[[ ENTRIES SHOWN open ]]
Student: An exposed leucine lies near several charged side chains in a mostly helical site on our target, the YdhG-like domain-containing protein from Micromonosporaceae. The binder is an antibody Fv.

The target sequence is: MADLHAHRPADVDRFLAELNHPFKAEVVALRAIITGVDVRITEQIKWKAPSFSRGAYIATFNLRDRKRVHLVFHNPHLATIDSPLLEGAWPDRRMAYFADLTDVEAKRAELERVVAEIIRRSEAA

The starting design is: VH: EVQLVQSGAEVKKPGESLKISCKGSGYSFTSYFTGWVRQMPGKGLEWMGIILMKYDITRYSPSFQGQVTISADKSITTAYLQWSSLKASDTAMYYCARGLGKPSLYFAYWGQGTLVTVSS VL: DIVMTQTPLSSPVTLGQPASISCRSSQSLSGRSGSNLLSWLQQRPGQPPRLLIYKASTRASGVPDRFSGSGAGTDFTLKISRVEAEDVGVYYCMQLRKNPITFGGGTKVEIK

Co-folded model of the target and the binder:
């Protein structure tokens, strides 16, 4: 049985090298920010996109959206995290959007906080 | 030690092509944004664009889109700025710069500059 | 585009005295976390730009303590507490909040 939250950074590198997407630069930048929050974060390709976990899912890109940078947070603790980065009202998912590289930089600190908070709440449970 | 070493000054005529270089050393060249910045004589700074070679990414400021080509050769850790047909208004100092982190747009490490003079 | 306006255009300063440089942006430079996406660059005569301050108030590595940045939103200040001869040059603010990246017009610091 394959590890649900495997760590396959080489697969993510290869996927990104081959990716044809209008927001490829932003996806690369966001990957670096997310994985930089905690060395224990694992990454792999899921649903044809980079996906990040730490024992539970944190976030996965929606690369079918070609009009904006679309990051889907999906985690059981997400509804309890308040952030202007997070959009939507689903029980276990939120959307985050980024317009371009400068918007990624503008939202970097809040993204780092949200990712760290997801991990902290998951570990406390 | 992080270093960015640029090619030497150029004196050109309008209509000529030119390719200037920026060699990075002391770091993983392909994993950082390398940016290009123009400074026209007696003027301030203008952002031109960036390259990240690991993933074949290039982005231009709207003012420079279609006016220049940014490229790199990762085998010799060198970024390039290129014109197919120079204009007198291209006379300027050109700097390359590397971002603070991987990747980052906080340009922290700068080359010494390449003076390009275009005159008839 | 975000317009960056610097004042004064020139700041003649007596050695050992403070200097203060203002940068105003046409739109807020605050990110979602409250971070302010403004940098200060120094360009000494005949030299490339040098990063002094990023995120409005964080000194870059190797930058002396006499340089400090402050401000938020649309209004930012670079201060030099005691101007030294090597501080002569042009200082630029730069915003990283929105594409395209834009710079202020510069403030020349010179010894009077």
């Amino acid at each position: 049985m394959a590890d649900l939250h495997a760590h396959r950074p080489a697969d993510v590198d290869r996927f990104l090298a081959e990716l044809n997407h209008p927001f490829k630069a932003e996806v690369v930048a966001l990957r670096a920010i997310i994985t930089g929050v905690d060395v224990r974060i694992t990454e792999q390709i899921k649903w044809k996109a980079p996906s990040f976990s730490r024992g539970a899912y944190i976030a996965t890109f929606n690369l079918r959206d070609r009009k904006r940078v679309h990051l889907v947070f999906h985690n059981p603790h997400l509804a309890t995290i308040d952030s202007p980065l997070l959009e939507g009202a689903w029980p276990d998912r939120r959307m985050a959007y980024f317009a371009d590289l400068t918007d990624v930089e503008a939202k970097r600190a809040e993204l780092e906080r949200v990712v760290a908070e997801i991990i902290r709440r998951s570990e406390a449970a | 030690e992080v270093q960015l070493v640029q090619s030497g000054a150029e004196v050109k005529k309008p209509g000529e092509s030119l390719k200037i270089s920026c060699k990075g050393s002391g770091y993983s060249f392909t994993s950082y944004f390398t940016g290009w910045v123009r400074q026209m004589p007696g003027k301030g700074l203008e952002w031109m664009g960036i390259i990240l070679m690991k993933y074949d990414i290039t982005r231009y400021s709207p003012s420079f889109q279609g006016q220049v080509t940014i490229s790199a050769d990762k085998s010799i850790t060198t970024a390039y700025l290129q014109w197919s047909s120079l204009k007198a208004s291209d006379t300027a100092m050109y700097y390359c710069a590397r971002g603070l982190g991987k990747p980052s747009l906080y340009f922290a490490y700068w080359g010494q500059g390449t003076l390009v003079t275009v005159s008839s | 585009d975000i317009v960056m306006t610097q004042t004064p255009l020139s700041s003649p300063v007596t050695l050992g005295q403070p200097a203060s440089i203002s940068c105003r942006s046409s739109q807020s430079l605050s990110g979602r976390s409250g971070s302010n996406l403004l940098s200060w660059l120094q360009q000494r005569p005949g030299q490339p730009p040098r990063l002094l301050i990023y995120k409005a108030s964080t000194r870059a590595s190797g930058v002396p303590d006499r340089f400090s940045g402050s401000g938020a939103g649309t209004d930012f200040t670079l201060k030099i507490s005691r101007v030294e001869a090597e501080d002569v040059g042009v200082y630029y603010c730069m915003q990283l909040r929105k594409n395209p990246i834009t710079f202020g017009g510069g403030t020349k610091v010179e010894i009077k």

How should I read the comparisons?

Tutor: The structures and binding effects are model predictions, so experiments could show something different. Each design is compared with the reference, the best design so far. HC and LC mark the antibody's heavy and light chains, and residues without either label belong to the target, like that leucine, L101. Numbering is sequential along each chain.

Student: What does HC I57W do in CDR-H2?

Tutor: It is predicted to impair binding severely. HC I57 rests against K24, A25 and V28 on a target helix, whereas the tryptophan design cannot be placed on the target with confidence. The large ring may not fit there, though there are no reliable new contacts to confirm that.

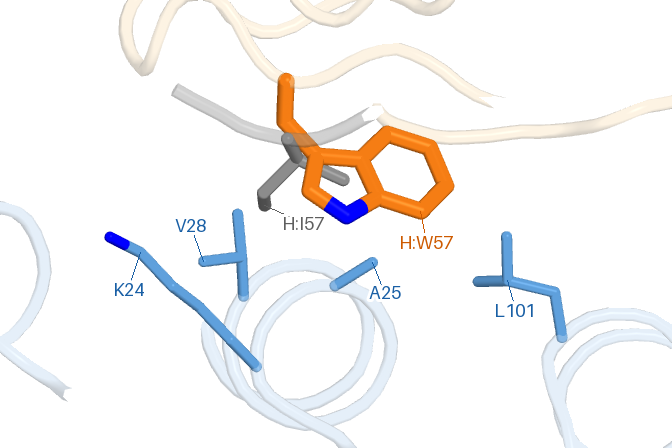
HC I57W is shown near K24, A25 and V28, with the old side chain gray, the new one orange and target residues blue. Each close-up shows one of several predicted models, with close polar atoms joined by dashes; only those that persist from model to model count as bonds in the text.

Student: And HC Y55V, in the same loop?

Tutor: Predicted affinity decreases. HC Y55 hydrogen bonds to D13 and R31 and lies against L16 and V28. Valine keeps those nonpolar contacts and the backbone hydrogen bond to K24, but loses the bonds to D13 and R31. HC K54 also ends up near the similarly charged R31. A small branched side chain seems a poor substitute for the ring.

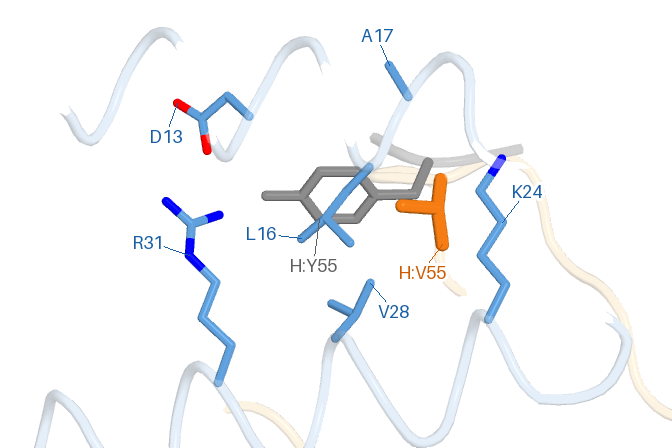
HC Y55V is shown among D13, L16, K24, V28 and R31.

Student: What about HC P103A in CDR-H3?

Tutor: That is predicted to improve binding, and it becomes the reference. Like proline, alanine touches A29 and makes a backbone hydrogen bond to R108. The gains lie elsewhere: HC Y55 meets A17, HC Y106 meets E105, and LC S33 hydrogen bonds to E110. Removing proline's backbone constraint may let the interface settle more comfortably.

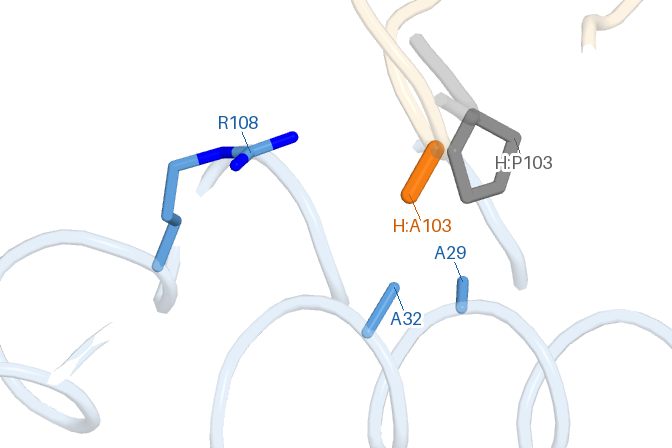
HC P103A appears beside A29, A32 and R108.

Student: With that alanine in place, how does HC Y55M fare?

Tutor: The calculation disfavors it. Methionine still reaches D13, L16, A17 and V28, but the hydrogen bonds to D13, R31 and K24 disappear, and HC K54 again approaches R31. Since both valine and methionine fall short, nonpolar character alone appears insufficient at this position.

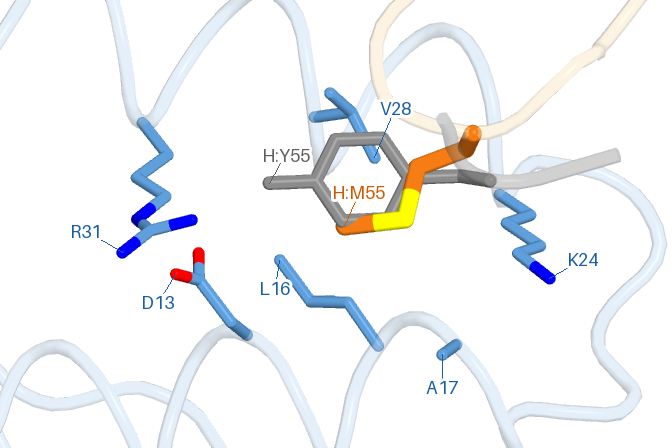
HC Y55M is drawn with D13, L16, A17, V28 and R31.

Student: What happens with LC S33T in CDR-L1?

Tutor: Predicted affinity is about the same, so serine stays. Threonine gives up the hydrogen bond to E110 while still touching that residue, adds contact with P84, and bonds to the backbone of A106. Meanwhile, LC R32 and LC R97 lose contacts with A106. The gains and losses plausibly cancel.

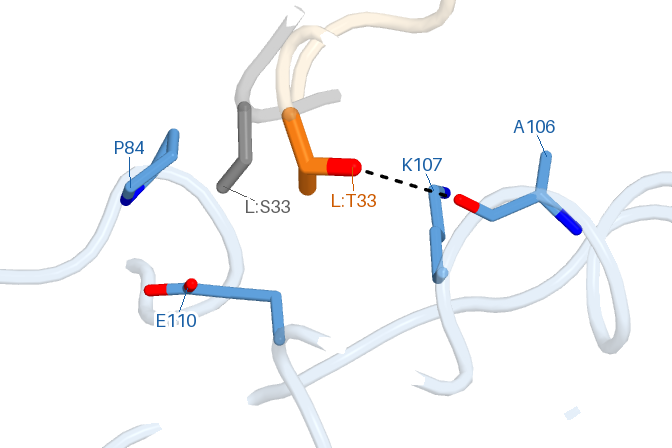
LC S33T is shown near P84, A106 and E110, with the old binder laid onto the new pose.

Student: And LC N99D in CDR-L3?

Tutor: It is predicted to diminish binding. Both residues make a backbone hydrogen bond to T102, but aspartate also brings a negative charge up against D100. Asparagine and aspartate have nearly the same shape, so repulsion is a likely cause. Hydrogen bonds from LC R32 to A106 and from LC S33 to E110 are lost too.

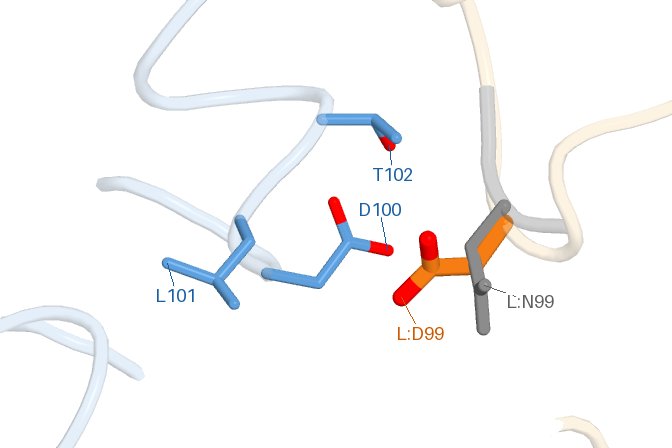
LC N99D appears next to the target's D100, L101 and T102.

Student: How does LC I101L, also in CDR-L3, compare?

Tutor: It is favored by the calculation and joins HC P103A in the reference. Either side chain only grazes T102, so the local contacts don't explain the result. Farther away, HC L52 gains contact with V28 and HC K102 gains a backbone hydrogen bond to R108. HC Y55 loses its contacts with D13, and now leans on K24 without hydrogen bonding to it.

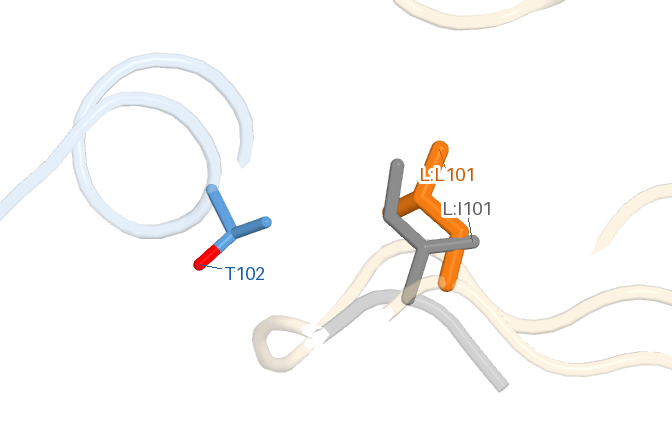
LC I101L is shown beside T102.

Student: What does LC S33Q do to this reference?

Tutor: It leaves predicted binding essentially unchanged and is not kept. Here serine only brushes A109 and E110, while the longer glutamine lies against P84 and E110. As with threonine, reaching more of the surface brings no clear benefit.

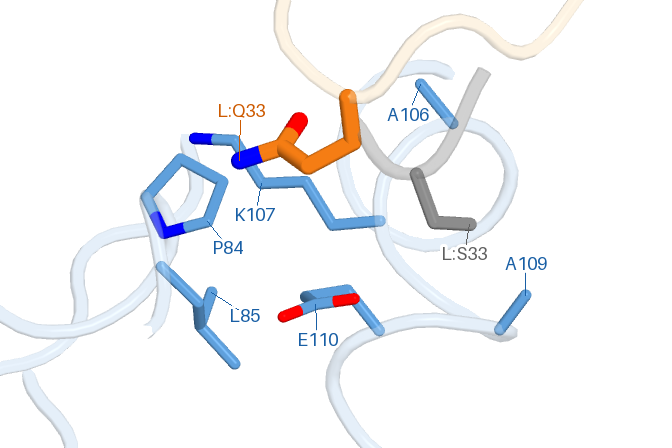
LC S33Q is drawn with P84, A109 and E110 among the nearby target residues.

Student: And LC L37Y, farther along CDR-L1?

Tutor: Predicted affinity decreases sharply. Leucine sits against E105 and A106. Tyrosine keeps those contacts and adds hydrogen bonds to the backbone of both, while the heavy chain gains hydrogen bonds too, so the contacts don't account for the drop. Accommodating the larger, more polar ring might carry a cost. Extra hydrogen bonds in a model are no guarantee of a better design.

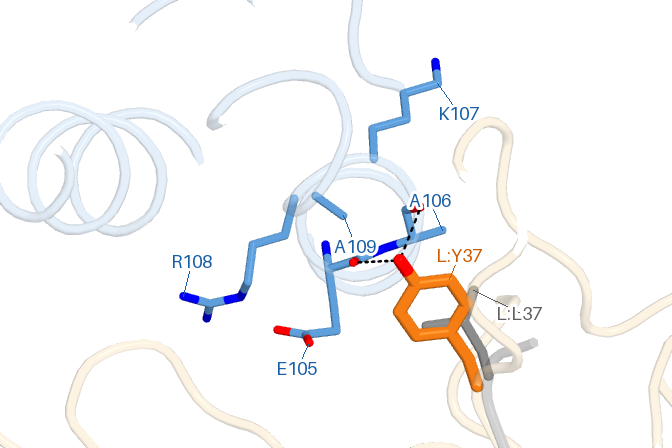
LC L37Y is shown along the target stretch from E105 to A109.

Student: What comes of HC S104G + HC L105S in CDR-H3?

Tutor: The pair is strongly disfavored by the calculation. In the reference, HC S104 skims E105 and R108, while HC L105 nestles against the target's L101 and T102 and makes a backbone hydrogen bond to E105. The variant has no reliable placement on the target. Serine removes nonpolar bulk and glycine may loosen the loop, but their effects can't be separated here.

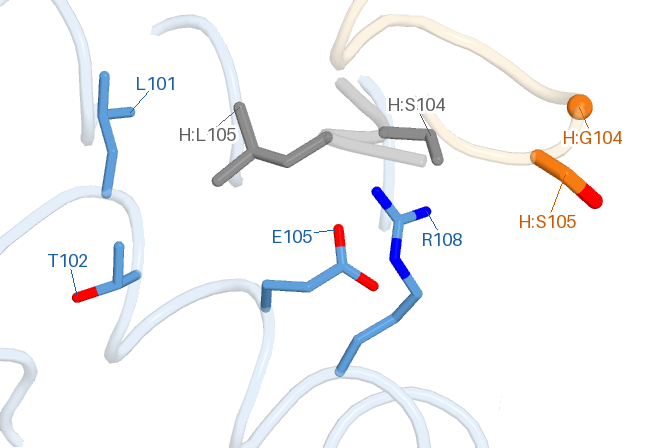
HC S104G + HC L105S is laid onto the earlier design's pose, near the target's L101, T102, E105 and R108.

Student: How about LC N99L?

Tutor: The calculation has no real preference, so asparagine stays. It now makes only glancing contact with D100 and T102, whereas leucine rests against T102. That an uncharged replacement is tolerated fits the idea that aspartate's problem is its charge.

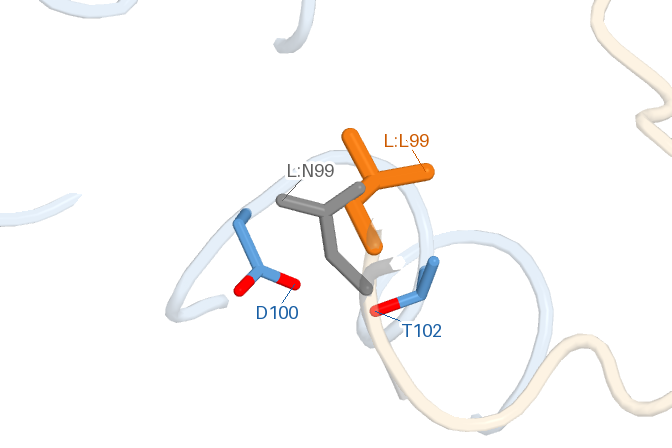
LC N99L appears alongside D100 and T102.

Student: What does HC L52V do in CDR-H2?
[[ ENTRIES SHOWN closed ]]
#### [WHAT TO DO]
Filter the entries down to the lines holding the string "loop". Copy each of those lines.

#### [SOLVED EXERCISE]
Student: And HC Y55V, in the same loop?
Tutor: The pair is strongly disfavored by the calculation. In the reference, HC S104 skims E105 and R108, while HC L105 nestles against the target's L101 and T102 and makes a backbone hydrogen bond to E105. The variant has no reliable placement on the target. Serine removes nonpolar bulk and glycine may loosen the loop, but their effects can't be separated here.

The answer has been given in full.